Reversal of current blockade through multiple trap correlations

TL;DR

This paper reports room-temperature observations of complex trap interactions in 1-D nanotube transistors, revealing how multi-trap correlations can reverse current blockade, supported by a quantum transport model.

Contribution

It uncovers cooperative multi-trap interactions causing current blockade reversal in nanotube transistors, a novel insight into correlated charge dynamics.

Findings

Room-temperature RTS with high signal-to-noise ratio observed.

Evidence of cooperative multi-trap interactions causing current blockade reversal.

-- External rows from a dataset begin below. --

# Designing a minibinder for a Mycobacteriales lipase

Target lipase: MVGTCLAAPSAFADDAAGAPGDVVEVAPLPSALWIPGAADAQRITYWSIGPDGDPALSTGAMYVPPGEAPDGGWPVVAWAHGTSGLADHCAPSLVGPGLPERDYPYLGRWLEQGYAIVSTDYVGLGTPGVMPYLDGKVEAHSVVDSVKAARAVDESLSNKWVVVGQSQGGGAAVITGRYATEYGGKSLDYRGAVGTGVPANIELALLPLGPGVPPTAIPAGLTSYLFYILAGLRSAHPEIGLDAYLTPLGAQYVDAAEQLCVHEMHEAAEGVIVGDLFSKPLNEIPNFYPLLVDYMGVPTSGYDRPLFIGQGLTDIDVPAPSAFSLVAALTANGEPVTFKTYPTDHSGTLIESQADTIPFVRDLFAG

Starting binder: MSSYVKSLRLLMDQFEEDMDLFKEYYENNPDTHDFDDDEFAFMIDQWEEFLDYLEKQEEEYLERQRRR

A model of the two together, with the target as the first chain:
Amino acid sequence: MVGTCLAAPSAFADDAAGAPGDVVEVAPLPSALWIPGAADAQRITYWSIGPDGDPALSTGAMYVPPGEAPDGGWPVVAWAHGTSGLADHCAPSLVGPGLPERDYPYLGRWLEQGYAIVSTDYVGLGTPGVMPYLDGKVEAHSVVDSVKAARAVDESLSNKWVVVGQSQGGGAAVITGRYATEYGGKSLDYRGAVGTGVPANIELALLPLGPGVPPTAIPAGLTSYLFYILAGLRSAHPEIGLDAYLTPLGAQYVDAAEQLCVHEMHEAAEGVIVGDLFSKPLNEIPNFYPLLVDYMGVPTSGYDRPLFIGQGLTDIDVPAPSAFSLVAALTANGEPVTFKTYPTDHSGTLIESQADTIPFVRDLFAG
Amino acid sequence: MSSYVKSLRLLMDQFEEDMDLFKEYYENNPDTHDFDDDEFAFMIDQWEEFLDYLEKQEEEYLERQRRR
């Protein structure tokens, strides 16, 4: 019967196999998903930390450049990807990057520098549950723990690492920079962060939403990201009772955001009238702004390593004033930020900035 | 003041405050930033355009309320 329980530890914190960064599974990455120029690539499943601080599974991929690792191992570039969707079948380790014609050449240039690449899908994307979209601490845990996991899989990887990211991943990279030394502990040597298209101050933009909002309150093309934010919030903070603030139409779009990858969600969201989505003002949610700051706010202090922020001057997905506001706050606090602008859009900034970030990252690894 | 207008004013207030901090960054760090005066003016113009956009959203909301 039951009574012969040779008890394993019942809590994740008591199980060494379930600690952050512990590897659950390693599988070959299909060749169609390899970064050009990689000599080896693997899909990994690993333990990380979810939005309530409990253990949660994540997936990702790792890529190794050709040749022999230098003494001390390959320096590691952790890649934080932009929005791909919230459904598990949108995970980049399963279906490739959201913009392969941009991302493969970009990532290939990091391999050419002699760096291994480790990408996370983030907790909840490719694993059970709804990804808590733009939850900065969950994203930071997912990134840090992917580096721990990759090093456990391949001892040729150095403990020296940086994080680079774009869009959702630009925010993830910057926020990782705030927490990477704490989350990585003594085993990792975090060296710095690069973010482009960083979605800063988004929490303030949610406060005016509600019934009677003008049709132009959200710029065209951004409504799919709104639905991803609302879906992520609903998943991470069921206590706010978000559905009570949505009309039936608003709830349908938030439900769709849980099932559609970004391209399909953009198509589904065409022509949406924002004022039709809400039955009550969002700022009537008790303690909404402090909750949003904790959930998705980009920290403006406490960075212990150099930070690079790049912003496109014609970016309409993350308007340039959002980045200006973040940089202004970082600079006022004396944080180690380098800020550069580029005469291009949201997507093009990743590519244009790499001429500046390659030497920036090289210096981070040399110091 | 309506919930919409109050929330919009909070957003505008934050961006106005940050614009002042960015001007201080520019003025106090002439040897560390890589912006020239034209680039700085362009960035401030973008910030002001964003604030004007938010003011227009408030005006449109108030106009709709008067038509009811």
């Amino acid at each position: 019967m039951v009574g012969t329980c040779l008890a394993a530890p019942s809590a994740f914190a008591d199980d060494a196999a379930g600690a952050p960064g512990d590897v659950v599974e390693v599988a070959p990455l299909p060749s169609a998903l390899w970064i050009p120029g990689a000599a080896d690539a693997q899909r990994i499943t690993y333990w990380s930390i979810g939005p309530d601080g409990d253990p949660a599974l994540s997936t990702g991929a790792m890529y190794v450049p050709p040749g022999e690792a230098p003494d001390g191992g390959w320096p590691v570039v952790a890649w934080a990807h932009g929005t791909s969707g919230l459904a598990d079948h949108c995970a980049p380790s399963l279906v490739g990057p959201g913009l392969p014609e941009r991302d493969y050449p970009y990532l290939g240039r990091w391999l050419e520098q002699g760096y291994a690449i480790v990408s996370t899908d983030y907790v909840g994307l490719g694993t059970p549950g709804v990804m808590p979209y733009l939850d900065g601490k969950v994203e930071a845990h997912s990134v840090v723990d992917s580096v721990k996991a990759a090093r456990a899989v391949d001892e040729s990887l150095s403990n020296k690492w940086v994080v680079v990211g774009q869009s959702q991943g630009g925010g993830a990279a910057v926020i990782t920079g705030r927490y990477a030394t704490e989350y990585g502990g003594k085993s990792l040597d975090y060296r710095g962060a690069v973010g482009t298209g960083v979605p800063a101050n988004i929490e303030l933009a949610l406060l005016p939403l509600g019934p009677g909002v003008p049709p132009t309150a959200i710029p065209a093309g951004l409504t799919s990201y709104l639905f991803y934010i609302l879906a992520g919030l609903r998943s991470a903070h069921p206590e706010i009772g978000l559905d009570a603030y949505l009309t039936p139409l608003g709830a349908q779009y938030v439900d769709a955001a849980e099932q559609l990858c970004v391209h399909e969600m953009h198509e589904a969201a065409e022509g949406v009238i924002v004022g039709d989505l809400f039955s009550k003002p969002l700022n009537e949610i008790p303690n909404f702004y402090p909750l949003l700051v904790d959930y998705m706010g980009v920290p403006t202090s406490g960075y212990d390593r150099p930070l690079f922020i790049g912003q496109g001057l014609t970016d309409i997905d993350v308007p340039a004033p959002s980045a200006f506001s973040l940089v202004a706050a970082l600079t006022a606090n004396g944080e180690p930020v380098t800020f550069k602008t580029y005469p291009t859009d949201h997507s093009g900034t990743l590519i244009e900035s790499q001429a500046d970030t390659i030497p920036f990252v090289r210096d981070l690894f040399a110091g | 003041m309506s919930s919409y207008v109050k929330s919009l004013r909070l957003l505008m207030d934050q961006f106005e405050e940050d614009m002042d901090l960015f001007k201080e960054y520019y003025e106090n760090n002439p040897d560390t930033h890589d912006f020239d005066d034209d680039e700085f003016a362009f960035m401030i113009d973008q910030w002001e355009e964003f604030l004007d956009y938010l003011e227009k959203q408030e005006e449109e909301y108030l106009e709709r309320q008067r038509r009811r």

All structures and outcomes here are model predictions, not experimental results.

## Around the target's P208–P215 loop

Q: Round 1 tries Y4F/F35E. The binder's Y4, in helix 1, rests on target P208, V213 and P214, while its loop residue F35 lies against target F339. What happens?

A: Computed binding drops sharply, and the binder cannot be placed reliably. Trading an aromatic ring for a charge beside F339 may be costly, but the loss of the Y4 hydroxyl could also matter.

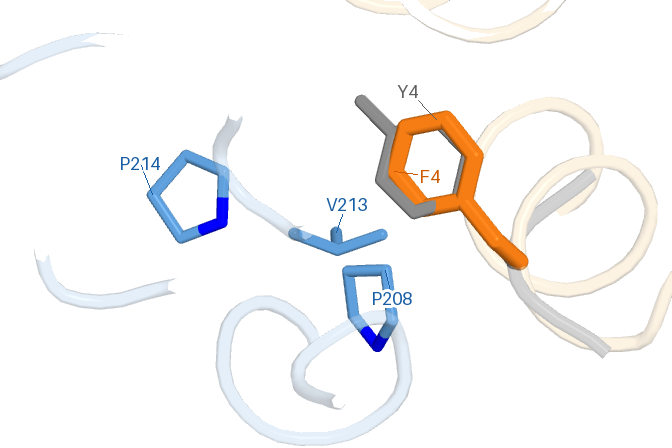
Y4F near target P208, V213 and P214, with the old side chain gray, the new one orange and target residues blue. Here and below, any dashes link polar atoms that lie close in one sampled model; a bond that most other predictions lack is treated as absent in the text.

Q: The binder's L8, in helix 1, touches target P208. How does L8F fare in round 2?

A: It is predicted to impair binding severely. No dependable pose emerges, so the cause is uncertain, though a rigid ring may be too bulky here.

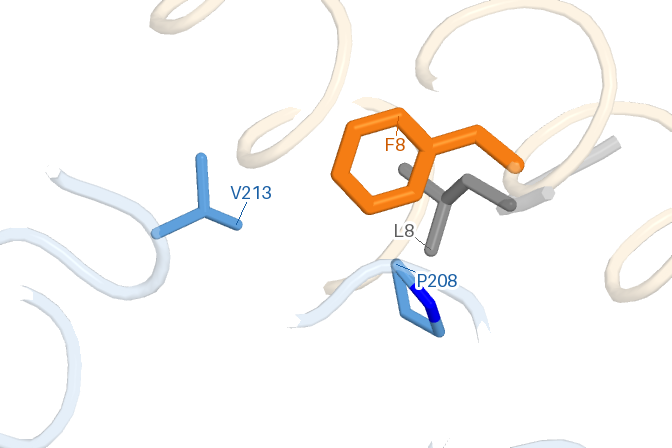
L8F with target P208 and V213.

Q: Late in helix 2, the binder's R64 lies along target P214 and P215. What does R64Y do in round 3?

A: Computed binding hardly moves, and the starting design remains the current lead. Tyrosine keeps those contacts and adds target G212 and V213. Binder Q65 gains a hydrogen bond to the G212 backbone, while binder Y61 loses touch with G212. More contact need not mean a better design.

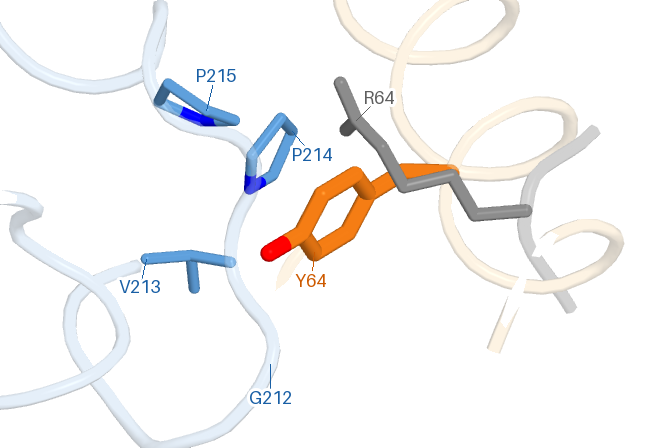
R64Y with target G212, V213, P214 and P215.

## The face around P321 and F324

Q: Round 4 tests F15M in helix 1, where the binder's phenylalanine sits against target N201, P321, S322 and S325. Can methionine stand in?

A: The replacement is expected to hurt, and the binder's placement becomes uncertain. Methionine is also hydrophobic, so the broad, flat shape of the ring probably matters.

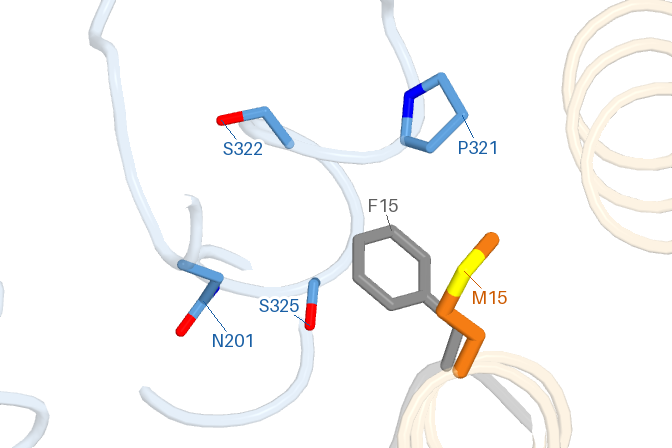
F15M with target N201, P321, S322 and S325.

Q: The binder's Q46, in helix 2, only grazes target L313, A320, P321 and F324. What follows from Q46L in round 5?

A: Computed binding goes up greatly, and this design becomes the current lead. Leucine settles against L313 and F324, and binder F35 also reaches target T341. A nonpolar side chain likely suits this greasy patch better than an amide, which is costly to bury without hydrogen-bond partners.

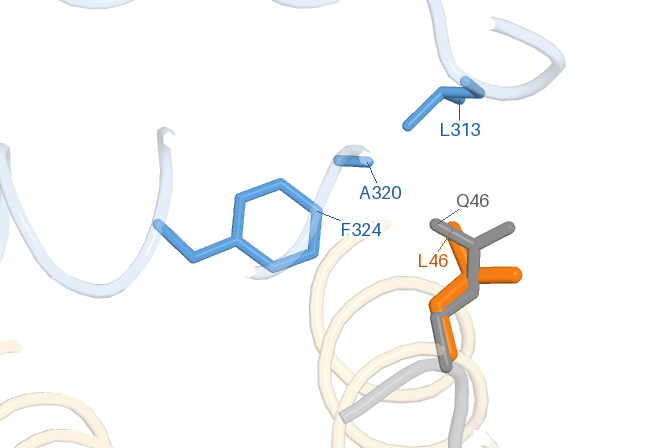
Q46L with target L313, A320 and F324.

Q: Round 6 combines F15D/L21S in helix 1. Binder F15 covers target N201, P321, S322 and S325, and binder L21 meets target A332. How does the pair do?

Quantum transport model explains strong correlations and potential variations.

Abstract

Current noise in electronic devices usually arises from uncorrelated charging events, with individual transitions resolved only at low temperatures. However, in 1-D nanotube-based transistors, we have observed random telegraph signal (RTS) with unprecedented signal-to-noise ratio at room temperature. In addition, we find evidence for cooperative multi-trap interactions that give rise to a characteristically terminated RTS: current blockade induced by one trap is found to fully reverse through electrostatic `passivation' by another. Our observations are well described by a robust quantum transport model that demonstrates how strong correlation and fast varying potentials can resolve energetically proximal states along a 1-D channel.